La dictadura prohibió todo lo que hiciera referencia a la Segunda República. Y la transición consideró que no era conveniente esa referencia, no sólo a la Segunda República sino a la misma dictadura. Pelillos a la mar. Si no contamos lo que pasó, lo que pasó deja de existir. Aquí no hubo unos años republicanos, ni un golpe de Estado contra esos años, ni una dictadura feroz y larga como pocas. Para esa historia amañada y el olvido, sólo ha existido la guerra. La guerra sí que cuenta porque sirve para remendar la historia con mentiras y eufemismos. La guerra entre hermanos, la llaman, para ocultar su carácter político, cultural, ideológico y de clase. La guerra que nadie ganó y todos perdieron: qué horror esa afirmación cuando aún quedan más de cien mil cadáveres en fosas comunes y cunetas dejados caer ahí, como fardos de ropa inútil, por los vencedores. La guerra que el rey Juan Carlos I ganó —con más sombras que luces— una madrugada de febrero de 1981. Esa noche fue el definitivo final de la guerra, dijeron algunos como si hubieran ganado la Champions League en un partido en que se jugaba —otra vez con pésimos resultados— la verdad de la historia. Por cierto, el Borbón ganó la guerra aquella noche y ahora, con el aplauso de sus palmeros habituales, sigue goleando a la democracia en una Operación Retorno que a mucha gente nos llena de indignación y de vergüenza.

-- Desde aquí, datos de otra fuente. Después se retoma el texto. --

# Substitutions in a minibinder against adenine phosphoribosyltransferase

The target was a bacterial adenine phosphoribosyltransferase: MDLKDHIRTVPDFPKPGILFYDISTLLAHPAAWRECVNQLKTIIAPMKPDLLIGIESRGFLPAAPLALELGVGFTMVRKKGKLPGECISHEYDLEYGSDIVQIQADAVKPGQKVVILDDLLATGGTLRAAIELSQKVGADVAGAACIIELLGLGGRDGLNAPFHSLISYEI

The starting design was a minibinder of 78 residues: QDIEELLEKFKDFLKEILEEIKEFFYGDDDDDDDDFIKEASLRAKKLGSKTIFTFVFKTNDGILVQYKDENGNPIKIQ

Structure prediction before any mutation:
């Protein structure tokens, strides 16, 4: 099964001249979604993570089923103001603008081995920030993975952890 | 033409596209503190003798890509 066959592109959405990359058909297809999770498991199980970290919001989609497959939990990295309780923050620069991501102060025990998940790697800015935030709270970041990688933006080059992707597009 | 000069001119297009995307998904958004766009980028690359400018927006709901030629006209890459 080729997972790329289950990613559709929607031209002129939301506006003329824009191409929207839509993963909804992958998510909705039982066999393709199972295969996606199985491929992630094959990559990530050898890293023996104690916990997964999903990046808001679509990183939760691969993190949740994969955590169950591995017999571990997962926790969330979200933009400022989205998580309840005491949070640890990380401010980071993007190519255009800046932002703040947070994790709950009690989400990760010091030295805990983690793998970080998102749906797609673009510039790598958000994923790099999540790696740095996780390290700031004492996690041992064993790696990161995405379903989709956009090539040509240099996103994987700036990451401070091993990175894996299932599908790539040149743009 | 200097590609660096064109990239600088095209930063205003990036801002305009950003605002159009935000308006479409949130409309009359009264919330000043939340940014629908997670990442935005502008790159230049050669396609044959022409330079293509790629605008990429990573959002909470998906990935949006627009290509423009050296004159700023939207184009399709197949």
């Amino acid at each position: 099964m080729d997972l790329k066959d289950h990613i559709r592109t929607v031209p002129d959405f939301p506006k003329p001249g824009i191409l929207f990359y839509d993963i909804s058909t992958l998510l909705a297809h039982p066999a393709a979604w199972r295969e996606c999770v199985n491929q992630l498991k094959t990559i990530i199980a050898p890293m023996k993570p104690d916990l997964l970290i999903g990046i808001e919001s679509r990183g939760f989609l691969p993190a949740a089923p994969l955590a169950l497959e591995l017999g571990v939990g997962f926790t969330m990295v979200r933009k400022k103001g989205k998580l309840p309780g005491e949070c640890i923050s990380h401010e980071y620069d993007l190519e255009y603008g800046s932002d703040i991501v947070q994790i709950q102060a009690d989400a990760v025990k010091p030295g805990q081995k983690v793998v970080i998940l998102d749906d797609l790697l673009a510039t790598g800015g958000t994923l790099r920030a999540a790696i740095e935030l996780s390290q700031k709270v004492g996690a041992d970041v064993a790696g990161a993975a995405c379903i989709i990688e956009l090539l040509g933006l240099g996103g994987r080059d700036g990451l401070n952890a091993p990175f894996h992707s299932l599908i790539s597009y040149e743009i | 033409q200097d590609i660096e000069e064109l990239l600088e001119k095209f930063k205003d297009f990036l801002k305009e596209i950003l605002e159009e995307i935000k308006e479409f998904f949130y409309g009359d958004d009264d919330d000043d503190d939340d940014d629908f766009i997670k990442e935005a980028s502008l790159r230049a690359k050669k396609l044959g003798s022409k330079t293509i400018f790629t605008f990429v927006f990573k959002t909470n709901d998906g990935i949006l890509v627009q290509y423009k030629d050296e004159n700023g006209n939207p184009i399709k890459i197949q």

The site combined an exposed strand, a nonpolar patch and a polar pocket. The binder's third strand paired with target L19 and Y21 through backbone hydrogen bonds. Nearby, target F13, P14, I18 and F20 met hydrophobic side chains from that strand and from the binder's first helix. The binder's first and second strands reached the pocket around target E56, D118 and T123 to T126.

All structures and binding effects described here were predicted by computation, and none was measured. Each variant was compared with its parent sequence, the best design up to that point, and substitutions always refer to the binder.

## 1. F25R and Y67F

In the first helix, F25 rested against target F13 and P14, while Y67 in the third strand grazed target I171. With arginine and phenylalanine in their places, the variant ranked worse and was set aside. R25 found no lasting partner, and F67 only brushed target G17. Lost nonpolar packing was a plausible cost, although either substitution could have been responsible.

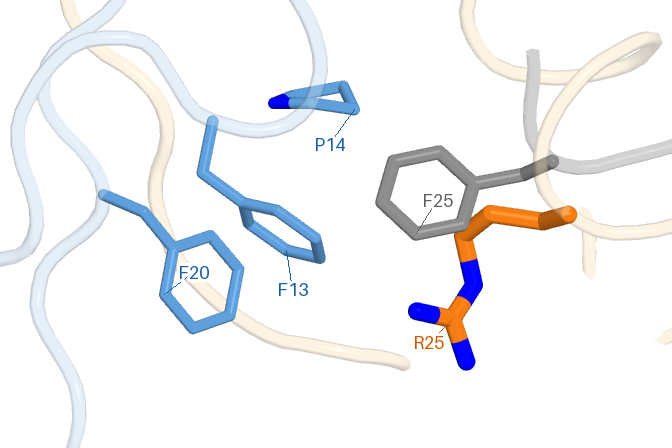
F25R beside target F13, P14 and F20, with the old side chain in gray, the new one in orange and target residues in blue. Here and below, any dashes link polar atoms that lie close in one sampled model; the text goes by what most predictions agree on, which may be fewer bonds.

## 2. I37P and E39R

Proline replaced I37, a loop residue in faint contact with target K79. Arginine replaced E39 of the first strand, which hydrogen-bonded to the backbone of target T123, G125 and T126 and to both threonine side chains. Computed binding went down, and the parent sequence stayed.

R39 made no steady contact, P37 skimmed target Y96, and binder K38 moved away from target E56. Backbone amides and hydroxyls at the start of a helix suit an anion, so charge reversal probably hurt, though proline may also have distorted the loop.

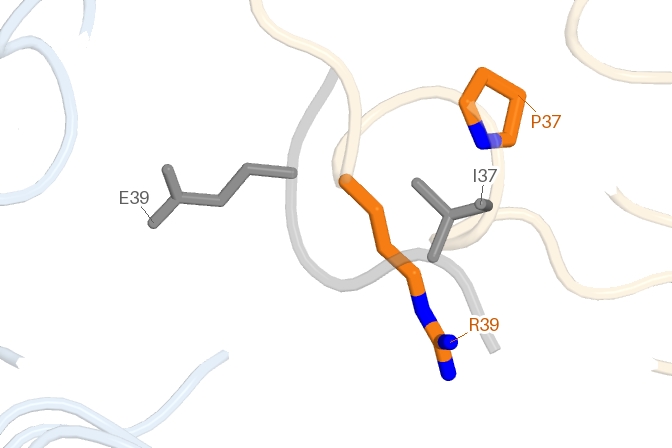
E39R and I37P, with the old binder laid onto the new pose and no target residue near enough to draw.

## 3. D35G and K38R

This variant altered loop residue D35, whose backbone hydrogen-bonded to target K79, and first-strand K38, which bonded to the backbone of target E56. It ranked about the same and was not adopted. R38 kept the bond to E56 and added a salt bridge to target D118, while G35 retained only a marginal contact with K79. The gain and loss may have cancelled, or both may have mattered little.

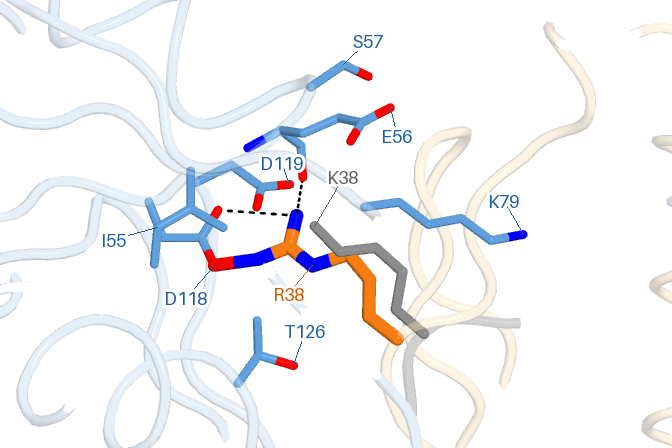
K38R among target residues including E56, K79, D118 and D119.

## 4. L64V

Hay voces que cuentan ese pasado desde su propia experiencia, que vivieron una parte importante de ese pasado y, aunque ya con muchos años encima, la están contando para que este país sea cada vez menos el país de la desmemoria
El miedo al pasado, casi cincuenta años después de muerto el dictador, hace crujir los cimientos de la democracia. El Estado no ha hecho sus deberes, claro que no. El Estado sigue sin dar un palo al agua en materia de memoria democrática. La Ley de Memoria que se aprobó en 2007, cuando el gobierno socialista de Rodríguez Zapatero, fue y sigue siendo una Ley débil, con demasiadas brechas para contentar al PP. La que prometió el gobierno de coalición, que mejoraba en algunos aspectos la de 2007 y seguía dejando en la orilla otros fundamentales, dormirá como un muerto hasta que se discuta en la próxima legislatura. Si las elecciones de 2023 las ganan la derecha y la extrema derecha, esa Ley irá a la basura. Y volveremos a la casilla de salida. Al punto cero de la memoria democrática. A la nada.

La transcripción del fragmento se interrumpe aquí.